Personal information
- Born: December 17, 1950 (age 75) Glen Cove, New York, U.S.
- Listed height: 6 ft 1 in (1.85 m)
- Listed weight: 220 lb (100 kg)

Career information
- High school: Glen Cove
- College: Merchant Marine
- NFL draft: 1973: 15th round, 369th overall pick

Career history
- Denver Broncos (1974–1980);

Awards and highlights
- Denver Broncos Super Team 20; ECAC All-America; USMMA Hall of Fame;

Career NFL statistics
- Games played: 81
- Interceptions: 9
- Stats at Pro Football Reference

= Joe Rizzo (American football) =

American football player (born 1950)

Joe Rizzo (born December 17, 1950) is an American former professional football player who was a linebacker for the Denver Broncos of the National Football League (NFL). He played college football for the Merchant Marine Mariners. He played for the Broncos from 1974 to 1980 and started in Super Bowl XII as a member of their famous Orange Crush Defense.
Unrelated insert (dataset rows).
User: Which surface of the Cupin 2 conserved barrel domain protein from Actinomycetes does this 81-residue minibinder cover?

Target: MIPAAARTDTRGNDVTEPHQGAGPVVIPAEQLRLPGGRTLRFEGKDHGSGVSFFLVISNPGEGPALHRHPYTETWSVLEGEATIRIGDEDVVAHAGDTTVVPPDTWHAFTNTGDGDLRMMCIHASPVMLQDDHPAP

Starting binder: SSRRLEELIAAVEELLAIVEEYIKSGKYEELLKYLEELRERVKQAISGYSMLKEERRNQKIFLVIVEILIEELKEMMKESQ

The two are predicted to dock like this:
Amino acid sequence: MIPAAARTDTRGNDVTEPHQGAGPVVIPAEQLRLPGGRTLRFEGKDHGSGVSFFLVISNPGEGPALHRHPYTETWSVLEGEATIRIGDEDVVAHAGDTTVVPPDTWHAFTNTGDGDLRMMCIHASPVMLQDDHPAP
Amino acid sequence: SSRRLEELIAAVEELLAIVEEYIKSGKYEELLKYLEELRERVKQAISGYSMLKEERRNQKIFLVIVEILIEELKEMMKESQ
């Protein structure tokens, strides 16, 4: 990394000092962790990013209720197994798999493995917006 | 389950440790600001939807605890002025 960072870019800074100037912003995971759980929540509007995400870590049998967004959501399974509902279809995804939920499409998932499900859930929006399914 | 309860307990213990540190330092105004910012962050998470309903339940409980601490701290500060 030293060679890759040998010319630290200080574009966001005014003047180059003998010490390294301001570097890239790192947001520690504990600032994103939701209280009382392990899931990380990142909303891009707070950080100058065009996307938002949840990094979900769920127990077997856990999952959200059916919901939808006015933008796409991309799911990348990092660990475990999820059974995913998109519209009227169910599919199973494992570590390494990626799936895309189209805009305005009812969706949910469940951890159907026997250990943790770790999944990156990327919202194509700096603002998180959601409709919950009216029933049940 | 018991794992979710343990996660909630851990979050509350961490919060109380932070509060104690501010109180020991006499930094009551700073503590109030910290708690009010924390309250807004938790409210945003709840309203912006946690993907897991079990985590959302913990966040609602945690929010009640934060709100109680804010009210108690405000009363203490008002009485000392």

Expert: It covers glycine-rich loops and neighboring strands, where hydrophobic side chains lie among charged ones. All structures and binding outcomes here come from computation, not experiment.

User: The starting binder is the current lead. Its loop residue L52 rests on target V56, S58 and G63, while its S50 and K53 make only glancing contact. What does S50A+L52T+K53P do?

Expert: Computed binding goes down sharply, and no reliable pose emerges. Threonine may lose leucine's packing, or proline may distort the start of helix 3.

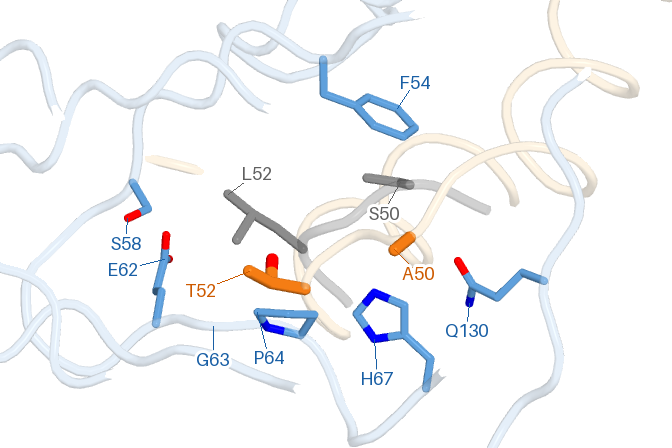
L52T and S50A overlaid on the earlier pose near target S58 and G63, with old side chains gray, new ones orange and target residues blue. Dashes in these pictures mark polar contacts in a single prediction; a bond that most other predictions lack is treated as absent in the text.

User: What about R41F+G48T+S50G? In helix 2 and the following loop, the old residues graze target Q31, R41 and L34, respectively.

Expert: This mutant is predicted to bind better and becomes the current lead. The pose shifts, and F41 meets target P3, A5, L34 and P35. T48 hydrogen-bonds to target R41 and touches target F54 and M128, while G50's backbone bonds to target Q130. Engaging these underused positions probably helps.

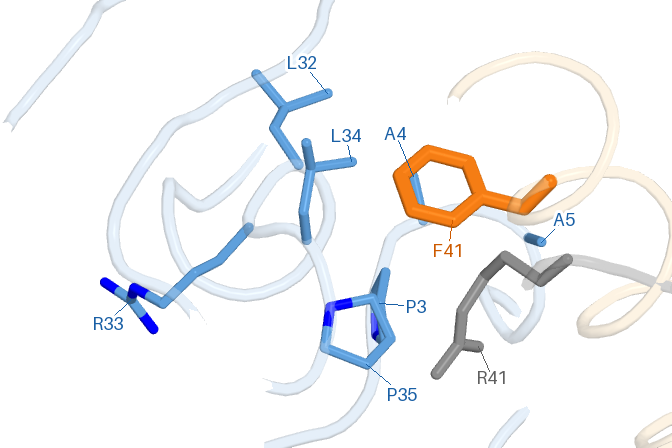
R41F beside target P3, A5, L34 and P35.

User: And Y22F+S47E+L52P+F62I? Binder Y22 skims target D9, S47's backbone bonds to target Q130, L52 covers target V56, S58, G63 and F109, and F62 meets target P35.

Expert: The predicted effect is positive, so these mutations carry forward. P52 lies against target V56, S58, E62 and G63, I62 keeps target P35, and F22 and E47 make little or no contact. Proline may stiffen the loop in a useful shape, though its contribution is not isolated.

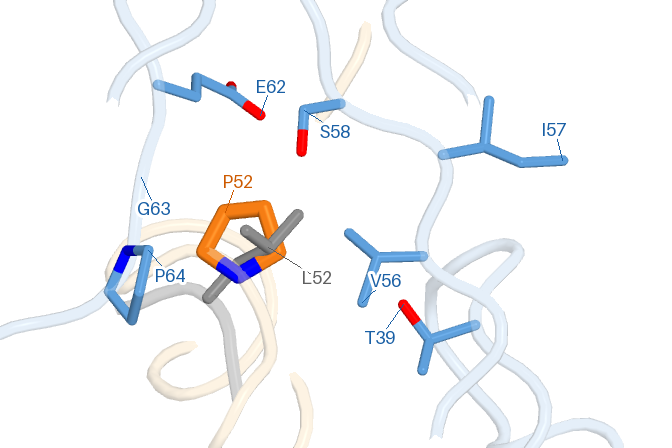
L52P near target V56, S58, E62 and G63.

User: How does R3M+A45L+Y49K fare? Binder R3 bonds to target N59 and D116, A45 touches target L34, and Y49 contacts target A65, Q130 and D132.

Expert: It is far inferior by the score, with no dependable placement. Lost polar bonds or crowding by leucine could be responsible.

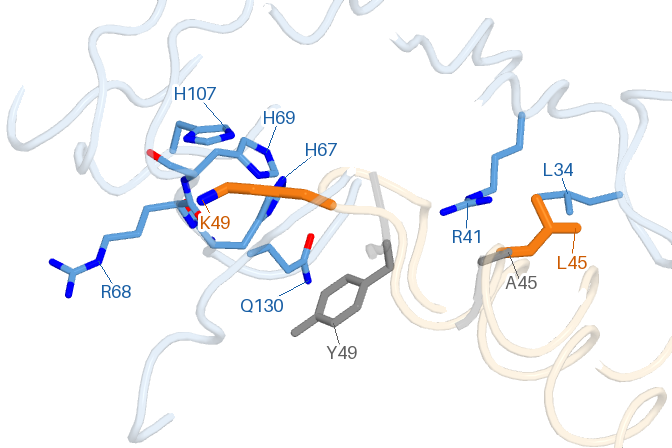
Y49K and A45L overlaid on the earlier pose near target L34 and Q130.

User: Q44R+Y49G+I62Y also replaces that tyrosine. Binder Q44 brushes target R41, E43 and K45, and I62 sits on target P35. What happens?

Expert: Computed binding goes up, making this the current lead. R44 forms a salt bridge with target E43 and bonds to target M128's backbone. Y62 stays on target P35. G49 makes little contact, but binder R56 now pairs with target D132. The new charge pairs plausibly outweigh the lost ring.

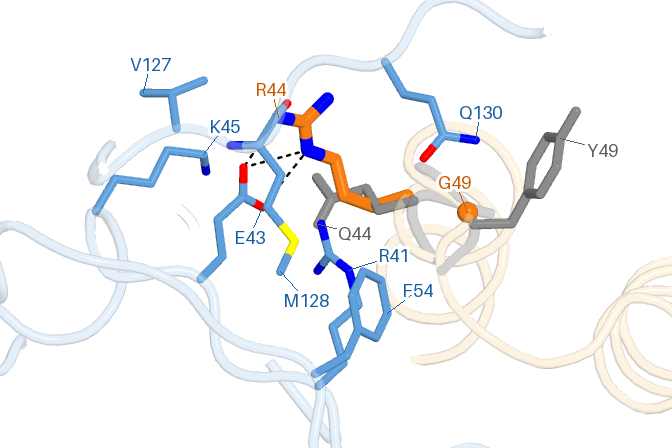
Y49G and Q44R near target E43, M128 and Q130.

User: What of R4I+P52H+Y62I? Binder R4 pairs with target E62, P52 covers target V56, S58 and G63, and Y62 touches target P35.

He had nine career interceptions, and was part of one of the most dominant linebacker corps in NFL history. Known as the Orange Crush, it consisted of Rizzo, Randy Gradishar, Tom Jackson and Bob Swenson. The group was named the ninth-best linebacker corps in NFL history. Rizzo was also voted by Bronco fans as one of the top 10 linebackers in the 50-year history (1959–2009) of the Denver Broncos.